─── Task data ───

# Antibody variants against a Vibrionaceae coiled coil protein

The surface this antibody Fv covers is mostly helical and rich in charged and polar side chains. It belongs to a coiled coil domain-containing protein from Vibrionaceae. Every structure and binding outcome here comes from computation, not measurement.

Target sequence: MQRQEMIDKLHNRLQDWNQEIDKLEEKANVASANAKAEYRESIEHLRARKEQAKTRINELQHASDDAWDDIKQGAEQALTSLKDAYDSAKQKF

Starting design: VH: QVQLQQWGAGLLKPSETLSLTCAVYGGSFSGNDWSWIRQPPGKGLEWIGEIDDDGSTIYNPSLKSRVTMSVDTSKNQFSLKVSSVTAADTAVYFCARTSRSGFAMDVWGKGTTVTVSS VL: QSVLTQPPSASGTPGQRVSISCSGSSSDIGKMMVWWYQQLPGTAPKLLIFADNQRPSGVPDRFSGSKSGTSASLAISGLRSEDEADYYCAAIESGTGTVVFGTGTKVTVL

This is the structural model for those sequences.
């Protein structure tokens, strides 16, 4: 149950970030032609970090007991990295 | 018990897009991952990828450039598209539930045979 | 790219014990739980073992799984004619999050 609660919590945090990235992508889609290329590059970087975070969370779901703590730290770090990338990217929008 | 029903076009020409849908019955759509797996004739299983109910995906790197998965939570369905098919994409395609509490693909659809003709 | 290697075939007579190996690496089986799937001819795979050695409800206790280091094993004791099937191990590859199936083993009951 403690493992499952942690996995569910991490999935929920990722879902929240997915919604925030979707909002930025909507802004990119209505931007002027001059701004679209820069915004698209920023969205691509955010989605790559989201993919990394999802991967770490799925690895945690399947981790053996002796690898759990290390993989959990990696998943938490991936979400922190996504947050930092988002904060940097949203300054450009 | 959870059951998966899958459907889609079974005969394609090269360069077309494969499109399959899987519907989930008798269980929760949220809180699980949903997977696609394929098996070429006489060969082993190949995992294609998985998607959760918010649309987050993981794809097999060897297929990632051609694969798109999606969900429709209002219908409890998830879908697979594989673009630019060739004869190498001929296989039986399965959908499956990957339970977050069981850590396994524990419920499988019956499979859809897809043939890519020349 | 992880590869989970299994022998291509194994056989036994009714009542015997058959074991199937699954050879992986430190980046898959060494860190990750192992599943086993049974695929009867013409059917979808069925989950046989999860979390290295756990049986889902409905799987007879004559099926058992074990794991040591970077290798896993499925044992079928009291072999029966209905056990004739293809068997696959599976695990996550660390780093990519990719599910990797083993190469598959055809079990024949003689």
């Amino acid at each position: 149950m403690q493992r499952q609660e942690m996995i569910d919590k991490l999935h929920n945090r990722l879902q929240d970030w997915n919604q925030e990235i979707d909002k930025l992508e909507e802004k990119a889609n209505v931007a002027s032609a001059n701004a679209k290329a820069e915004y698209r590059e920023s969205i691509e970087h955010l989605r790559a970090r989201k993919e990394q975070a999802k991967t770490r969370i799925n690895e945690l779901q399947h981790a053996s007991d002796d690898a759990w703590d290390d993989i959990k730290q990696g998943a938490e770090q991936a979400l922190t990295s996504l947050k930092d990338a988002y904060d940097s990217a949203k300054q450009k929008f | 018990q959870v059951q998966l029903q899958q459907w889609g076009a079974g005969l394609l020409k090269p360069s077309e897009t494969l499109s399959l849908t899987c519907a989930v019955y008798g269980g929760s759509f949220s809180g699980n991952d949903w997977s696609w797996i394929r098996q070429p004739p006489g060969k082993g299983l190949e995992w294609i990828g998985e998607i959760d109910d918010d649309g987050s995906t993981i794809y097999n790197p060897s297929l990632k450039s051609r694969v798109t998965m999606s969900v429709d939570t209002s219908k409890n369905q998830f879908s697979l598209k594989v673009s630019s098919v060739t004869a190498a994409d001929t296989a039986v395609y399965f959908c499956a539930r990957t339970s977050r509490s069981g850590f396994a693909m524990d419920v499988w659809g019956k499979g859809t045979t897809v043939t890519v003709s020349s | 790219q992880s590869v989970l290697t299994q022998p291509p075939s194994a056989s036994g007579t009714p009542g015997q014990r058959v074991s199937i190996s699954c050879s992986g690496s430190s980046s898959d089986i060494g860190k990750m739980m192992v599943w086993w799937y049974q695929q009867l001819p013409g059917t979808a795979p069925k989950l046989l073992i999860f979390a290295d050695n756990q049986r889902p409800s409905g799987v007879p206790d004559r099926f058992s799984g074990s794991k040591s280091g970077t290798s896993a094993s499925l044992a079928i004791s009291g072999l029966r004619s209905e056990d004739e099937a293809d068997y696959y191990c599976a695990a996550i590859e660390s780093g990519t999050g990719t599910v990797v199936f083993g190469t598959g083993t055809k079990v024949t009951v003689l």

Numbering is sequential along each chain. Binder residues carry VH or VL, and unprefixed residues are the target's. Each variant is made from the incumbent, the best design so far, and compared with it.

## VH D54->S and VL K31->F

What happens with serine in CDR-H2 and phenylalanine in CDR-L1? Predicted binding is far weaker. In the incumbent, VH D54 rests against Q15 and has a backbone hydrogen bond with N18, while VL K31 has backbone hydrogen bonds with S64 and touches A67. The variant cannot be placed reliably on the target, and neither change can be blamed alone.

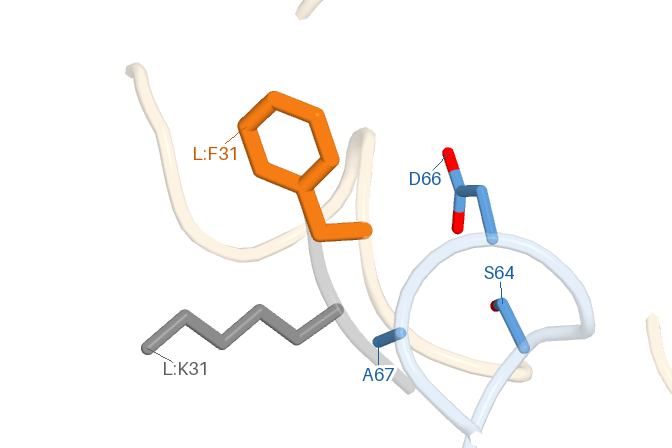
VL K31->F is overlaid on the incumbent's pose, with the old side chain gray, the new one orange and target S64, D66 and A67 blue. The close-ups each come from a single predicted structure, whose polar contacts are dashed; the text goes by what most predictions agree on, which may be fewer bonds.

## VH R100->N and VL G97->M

───

**Task instructions**
Please return only the lines above, starting at the line that has "Numbering is sequential" and ending at the line that has "## VH D54->S and VL K31->F", keeping both and leaving each one unchanged.

**Reply**
Numbering is sequential along each chain. Binder residues carry VH or VL, and unprefixed residues are the target's. Each variant is made from the incumbent, the best design so far, and compared with it.

## VH D54->S and VL K31->F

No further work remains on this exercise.